Available records Start Marker
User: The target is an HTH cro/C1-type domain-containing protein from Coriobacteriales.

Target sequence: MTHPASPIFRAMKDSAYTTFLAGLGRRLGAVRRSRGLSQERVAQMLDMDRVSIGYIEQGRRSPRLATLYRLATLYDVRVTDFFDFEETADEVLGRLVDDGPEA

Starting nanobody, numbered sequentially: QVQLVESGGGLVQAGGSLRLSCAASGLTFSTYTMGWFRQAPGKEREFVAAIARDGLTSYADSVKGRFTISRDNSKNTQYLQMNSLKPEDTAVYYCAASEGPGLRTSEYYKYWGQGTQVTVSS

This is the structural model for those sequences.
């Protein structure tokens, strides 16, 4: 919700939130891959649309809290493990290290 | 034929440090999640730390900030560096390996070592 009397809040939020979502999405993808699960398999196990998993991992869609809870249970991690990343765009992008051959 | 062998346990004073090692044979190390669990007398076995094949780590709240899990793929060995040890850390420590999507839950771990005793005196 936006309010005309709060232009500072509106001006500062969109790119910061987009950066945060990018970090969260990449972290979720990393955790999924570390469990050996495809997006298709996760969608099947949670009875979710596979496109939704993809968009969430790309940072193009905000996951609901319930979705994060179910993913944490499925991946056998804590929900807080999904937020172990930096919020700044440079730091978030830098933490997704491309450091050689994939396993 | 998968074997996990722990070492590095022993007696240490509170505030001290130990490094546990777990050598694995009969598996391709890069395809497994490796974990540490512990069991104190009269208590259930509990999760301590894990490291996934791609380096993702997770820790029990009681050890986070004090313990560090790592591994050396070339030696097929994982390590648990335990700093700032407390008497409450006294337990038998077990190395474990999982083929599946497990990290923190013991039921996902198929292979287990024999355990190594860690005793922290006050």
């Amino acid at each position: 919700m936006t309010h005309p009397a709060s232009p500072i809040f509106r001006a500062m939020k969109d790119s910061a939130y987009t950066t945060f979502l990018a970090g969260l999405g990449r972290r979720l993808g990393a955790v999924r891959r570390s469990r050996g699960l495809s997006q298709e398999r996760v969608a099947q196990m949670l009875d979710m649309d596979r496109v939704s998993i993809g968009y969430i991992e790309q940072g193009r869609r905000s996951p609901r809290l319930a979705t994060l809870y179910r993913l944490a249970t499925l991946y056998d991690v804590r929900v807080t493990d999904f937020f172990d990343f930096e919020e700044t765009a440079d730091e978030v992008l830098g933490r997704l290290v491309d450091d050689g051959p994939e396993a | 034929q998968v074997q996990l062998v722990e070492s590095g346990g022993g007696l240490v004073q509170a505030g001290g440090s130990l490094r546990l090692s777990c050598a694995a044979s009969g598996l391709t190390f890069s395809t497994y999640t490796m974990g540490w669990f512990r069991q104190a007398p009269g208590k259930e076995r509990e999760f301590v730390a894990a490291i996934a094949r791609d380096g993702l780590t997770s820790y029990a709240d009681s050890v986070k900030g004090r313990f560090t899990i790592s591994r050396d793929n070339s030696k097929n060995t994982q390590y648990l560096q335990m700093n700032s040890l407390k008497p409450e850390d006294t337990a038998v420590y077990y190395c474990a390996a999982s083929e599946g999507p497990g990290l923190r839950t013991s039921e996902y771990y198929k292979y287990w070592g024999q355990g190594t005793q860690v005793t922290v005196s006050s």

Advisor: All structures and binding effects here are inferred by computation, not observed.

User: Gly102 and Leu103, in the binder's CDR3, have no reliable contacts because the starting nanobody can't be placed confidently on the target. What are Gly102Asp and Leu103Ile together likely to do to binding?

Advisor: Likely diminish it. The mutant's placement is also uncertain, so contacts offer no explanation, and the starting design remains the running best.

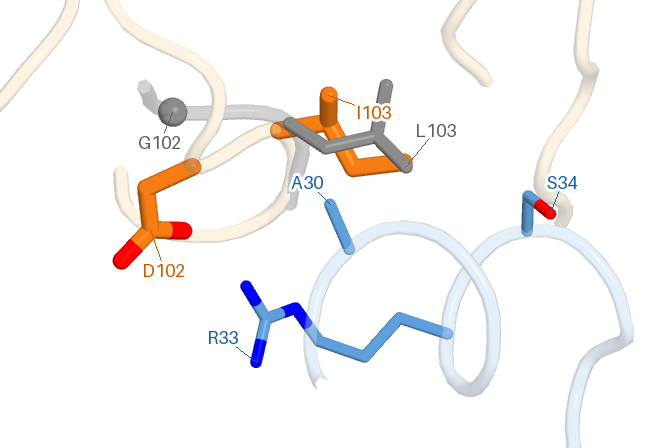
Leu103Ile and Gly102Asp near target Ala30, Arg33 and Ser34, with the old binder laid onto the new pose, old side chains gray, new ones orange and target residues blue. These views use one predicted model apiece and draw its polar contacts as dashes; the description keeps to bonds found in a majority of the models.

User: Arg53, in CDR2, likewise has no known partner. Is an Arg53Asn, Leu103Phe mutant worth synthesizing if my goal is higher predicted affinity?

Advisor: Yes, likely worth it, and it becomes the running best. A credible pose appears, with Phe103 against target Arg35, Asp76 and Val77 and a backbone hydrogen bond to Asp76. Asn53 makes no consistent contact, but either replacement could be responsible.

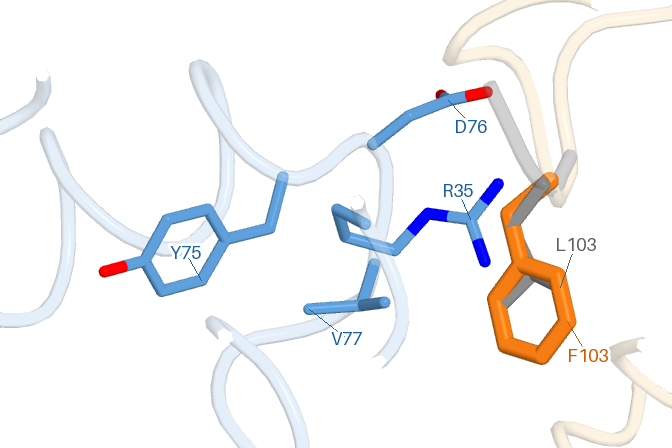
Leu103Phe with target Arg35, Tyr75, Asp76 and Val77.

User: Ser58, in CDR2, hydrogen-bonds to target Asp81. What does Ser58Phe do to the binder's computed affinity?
Available records End Marker
=== What the task requires ===
Every line from the one with "User: Gly102 and" through the end of the records is to be reproduced exactly, and the pictures are to be left out.

=== Task output ===
User: Gly102 and Leu103, in the binder's CDR3, have no reliable contacts because the starting nanobody can't be placed confidently on the target. What are Gly102Asp and Leu103Ile together likely to do to binding?

Advisor: Likely diminish it. The mutant's placement is also uncertain, so contacts offer no explanation, and the starting design remains the running best.

Leu103Ile and Gly102Asp near target Ala30, Arg33 and Ser34, with the old binder laid onto the new pose, old side chains gray, new ones orange and target residues blue. These views use one predicted model apiece and draw its polar contacts as dashes; the description keeps to bonds found in a majority of the models.

User: Arg53, in CDR2, likewise has no known partner. Is an Arg53Asn, Leu103Phe mutant worth synthesizing if my goal is higher predicted affinity?

Advisor: Yes, likely worth it, and it becomes the running best. A credible pose appears, with Phe103 against target Arg35, Asp76 and Val77 and a backbone hydrogen bond to Asp76. Asn53 makes no consistent contact, but either replacement could be responsible.

Leu103Phe with target Arg35, Tyr75, Asp76 and Val77.

User: Ser58, in CDR2, hydrogen-bonds to target Asp81. What does Ser58Phe do to the binder's computed affinity?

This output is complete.